[Start of section]

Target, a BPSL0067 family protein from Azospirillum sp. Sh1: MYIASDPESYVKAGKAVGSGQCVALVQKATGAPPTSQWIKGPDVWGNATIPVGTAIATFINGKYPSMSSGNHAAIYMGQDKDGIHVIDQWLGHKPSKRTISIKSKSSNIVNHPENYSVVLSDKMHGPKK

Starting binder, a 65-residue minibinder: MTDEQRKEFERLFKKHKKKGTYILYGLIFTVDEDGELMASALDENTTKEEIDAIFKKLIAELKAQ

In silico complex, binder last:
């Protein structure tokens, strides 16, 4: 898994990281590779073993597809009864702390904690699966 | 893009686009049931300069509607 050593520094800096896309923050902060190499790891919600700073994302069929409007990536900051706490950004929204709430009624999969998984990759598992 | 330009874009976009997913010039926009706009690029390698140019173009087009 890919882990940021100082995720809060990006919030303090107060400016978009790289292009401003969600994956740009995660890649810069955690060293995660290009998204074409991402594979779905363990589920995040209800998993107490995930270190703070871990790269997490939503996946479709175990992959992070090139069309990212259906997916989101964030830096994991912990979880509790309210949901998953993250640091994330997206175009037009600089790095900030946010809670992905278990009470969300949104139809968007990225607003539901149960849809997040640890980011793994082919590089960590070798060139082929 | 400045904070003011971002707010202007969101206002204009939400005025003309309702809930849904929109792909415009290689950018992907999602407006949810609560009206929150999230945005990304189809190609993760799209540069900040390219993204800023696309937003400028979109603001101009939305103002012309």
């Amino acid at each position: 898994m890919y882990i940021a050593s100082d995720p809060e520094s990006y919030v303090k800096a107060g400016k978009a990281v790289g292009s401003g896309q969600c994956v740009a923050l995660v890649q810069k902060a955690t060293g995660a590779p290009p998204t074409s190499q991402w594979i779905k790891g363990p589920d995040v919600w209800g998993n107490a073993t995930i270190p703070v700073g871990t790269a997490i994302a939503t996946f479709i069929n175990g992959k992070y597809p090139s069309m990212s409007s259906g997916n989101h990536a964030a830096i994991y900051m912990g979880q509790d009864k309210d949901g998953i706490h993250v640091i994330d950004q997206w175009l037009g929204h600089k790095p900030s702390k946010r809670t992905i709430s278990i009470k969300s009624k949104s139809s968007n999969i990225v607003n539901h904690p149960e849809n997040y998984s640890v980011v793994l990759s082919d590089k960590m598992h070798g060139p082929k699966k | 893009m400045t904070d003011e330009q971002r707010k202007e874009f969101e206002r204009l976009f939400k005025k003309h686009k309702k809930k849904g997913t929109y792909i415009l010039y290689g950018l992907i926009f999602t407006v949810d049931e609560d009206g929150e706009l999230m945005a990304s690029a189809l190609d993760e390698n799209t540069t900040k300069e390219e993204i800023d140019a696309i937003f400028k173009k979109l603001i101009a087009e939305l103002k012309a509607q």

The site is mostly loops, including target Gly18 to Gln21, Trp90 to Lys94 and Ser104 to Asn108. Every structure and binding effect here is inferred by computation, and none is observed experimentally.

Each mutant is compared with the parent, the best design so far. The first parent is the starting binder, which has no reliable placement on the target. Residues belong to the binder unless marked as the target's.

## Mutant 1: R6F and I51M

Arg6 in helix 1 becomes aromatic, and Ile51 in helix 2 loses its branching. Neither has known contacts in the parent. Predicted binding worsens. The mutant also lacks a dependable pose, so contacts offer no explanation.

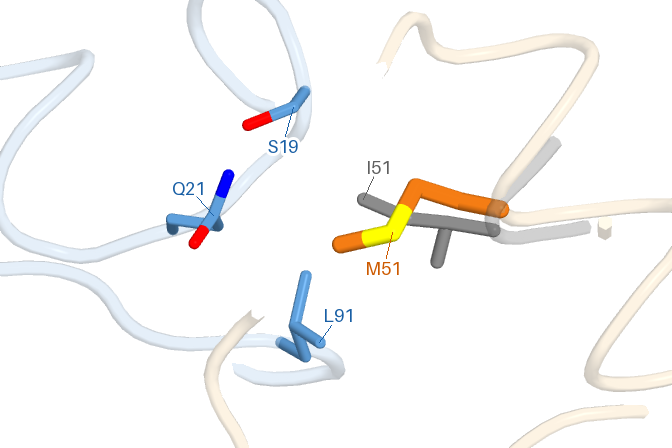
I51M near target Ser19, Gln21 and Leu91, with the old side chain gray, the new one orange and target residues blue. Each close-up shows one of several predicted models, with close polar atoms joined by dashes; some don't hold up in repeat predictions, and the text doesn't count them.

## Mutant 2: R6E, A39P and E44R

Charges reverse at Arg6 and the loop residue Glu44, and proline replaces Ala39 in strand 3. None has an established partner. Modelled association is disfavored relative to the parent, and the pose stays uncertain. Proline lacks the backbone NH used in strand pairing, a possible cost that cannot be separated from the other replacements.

[End of section]

* [Task statement]
Type out all the records verbatim, minus images.

* [Solution to the exercise]
Target, a BPSL0067 family protein from Azospirillum sp. Sh1: MYIASDPESYVKAGKAVGSGQCVALVQKATGAPPTSQWIKGPDVWGNATIPVGTAIATFINGKYPSMSSGNHAAIYMGQDKDGIHVIDQWLGHKPSKRTISIKSKSSNIVNHPENYSVVLSDKMHGPKK

Starting binder, a 65-residue minibinder: MTDEQRKEFERLFKKHKKKGTYILYGLIFTVDEDGELMASALDENTTKEEIDAIFKKLIAELKAQ

In silico complex, binder last:
């Protein structure tokens, strides 16, 4: 898994990281590779073993597809009864702390904690699966 | 893009686009049931300069509607 050593520094800096896309923050902060190499790891919600700073994302069929409007990536900051706490950004929204709430009624999969998984990759598992 | 330009874009976009997913010039926009706009690029390698140019173009087009 890919882990940021100082995720809060990006919030303090107060400016978009790289292009401003969600994956740009995660890649810069955690060293995660290009998204074409991402594979779905363990589920995040209800998993107490995930270190703070871990790269997490939503996946479709175990992959992070090139069309990212259906997916989101964030830096994991912990979880509790309210949901998953993250640091994330997206175009037009600089790095900030946010809670992905278990009470969300949104139809968007990225607003539901149960849809997040640890980011793994082919590089960590070798060139082929 | 400045904070003011971002707010202007969101206002204009939400005025003309309702809930849904929109792909415009290689950018992907999602407006949810609560009206929150999230945005990304189809190609993760799209540069900040390219993204800023696309937003400028979109603001101009939305103002012309």
């Amino acid at each position: 898994m890919y882990i940021a050593s100082d995720p809060e520094s990006y919030v303090k800096a107060g400016k978009a990281v790289g292009s401003g896309q969600c994956v740009a923050l995660v890649q810069k902060a955690t060293g995660a590779p290009p998204t074409s190499q991402w594979i779905k790891g363990p589920d995040v919600w209800g998993n107490a073993t995930i270190p703070v700073g871990t790269a997490i994302a939503t996946f479709i069929n175990g992959k992070y597809p090139s069309m990212s409007s259906g997916n989101h990536a964030a830096i994991y900051m912990g979880q509790d009864k309210d949901g998953i706490h993250v640091i994330d950004q997206w175009l037009g929204h600089k790095p900030s702390k946010r809670t992905i709430s278990i009470k969300s009624k949104s139809s968007n999969i990225v607003n539901h904690p149960e849809n997040y998984s640890v980011v793994l990759s082919d590089k960590m598992h070798g060139p082929k699966k | 893009m400045t904070d003011e330009q971002r707010k202007e874009f969101e206002r204009l976009f939400k005025k003309h686009k309702k809930k849904g997913t929109y792909i415009l010039y290689g950018l992907i926009f999602t407006v949810d049931e609560d009206g929150e706009l999230m945005a990304s690029a189809l190609d993760e390698n799209t540069t900040k300069e390219e993204i800023d140019a696309i937003f400028k173009k979109l603001i101009a087009e939305l103002k012309a509607q």

The site is mostly loops, including target Gly18 to Gln21, Trp90 to Lys94 and Ser104 to Asn108. Every structure and binding effect here is inferred by computation, and none is observed experimentally.

Each mutant is compared with the parent, the best design so far. The first parent is the starting binder, which has no reliable placement on the target. Residues belong to the binder unless marked as the target's.

## Mutant 1: R6F and I51M

Arg6 in helix 1 becomes aromatic, and Ile51 in helix 2 loses its branching. Neither has known contacts in the parent. Predicted binding worsens. The mutant also lacks a dependable pose, so contacts offer no explanation.

I51M near target Ser19, Gln21 and Leu91, with the old side chain gray, the new one orange and target residues blue. Each close-up shows one of several predicted models, with close polar atoms joined by dashes; some don't hold up in repeat predictions, and the text doesn't count them.

## Mutant 2: R6E, A39P and E44R

Charges reverse at Arg6 and the loop residue Glu44, and proline replaces Ala39 in strand 3. None has an established partner. Modelled association is disfavored relative to the parent, and the pose stays uncertain. Proline lacks the backbone NH used in strand pairing, a possible cost that cannot be separated from the other replacements.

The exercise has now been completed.